Assignment:
Please print only the top portion of the entries below, ending with the line that contains "structure tokens, strides", exactly as written.

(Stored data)
··········

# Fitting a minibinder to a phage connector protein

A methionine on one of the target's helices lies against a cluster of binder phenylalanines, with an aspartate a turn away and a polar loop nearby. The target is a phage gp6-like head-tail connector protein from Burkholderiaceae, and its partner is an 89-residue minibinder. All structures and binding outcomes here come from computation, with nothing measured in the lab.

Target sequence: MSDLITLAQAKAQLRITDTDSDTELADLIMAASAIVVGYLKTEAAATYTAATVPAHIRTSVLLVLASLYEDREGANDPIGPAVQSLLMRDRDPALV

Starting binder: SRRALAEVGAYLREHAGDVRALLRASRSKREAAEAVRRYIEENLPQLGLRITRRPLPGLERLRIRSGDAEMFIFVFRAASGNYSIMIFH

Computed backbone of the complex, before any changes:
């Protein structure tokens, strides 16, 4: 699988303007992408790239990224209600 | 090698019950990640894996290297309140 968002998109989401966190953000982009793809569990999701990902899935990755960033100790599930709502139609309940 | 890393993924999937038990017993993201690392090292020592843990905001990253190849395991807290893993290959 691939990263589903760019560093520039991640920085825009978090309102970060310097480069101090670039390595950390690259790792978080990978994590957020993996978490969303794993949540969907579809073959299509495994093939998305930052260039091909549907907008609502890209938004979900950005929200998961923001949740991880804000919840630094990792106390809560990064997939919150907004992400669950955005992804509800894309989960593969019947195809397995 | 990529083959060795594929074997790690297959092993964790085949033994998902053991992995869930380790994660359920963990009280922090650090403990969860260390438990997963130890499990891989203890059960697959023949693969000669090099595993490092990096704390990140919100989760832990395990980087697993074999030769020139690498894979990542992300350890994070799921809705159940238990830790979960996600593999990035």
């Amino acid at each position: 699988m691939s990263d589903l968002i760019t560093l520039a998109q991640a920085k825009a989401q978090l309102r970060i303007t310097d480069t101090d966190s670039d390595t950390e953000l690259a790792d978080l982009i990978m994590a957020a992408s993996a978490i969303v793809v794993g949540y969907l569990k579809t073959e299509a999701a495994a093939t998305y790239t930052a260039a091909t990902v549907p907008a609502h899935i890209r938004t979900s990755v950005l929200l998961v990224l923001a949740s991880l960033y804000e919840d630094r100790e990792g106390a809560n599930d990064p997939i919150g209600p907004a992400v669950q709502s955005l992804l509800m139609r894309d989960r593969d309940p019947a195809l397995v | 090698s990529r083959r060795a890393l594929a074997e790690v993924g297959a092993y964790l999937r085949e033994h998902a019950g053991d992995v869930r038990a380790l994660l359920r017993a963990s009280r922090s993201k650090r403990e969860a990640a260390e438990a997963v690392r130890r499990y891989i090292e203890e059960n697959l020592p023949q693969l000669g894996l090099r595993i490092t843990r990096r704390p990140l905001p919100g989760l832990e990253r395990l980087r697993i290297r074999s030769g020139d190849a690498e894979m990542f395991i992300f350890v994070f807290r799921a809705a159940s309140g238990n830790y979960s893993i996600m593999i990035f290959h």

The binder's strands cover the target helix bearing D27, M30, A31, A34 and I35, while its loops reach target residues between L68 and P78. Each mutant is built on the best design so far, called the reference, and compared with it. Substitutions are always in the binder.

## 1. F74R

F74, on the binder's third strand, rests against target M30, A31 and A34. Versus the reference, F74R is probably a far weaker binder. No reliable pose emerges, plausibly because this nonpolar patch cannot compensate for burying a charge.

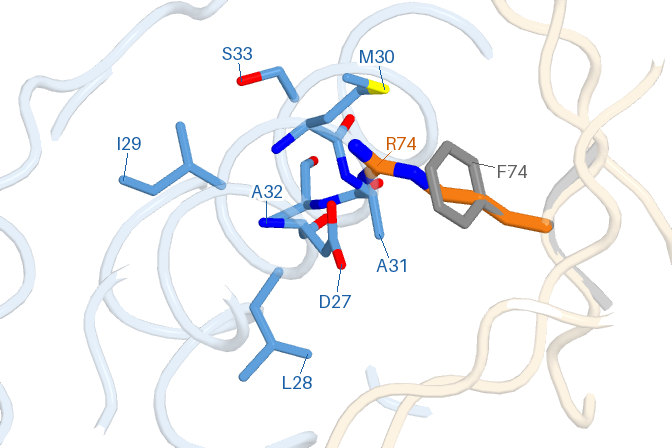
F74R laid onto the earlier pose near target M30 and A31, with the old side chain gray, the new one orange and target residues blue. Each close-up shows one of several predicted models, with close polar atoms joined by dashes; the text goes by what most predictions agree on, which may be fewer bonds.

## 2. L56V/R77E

··········

Written solution:
# Fitting a minibinder to a phage connector protein

A methionine on one of the target's helices lies against a cluster of binder phenylalanines, with an aspartate a turn away and a polar loop nearby. The target is a phage gp6-like head-tail connector protein from Burkholderiaceae, and its partner is an 89-residue minibinder. All structures and binding outcomes here come from computation, with nothing measured in the lab.

Target sequence: MSDLITLAQAKAQLRITDTDSDTELADLIMAASAIVVGYLKTEAAATYTAATVPAHIRTSVLLVLASLYEDREGANDPIGPAVQSLLMRDRDPALV

Starting binder: SRRALAEVGAYLREHAGDVRALLRASRSKREAAEAVRRYIEENLPQLGLRITRRPLPGLERLRIRSGDAEMFIFVFRAASGNYSIMIFH

Computed backbone of the complex, before any changes:
């Protein structure tokens, strides 16, 4: 699988303007992408790239990224209600 | 090698019950990640894996290297309140 968002998109989401966190953000982009793809569990999701990902899935990755960033100790599930709502139609309940 | 890393993924999937038990017993993201690392090292020592843990905001990253190849395991807290893993290959 691939990263589903760019560093520039991640920085825009978090309102970060310097480069101090670039390595950390690259790792978080990978994590957020993996978490969303794993949540969907579809073959299509495994093939998305930052260039091909549907907008609502890209938004979900950005929200998961923001949740991880804000919840630094990792106390809560990064997939919150907004992400669950955005992804509800894309989960593969019947195809397995 | 990529083959060795594929074997790690297959092993964790085949033994998902053991992995869930380790994660359920963990009280922090650090403990969860260390438990997963130890499990891989203890059960697959023949693969000669090099595993490092990096704390990140919100989760832990395990980087697993074999030769020139690498894979990542992300350890994070799921809705159940238990830790979960996600593999990035």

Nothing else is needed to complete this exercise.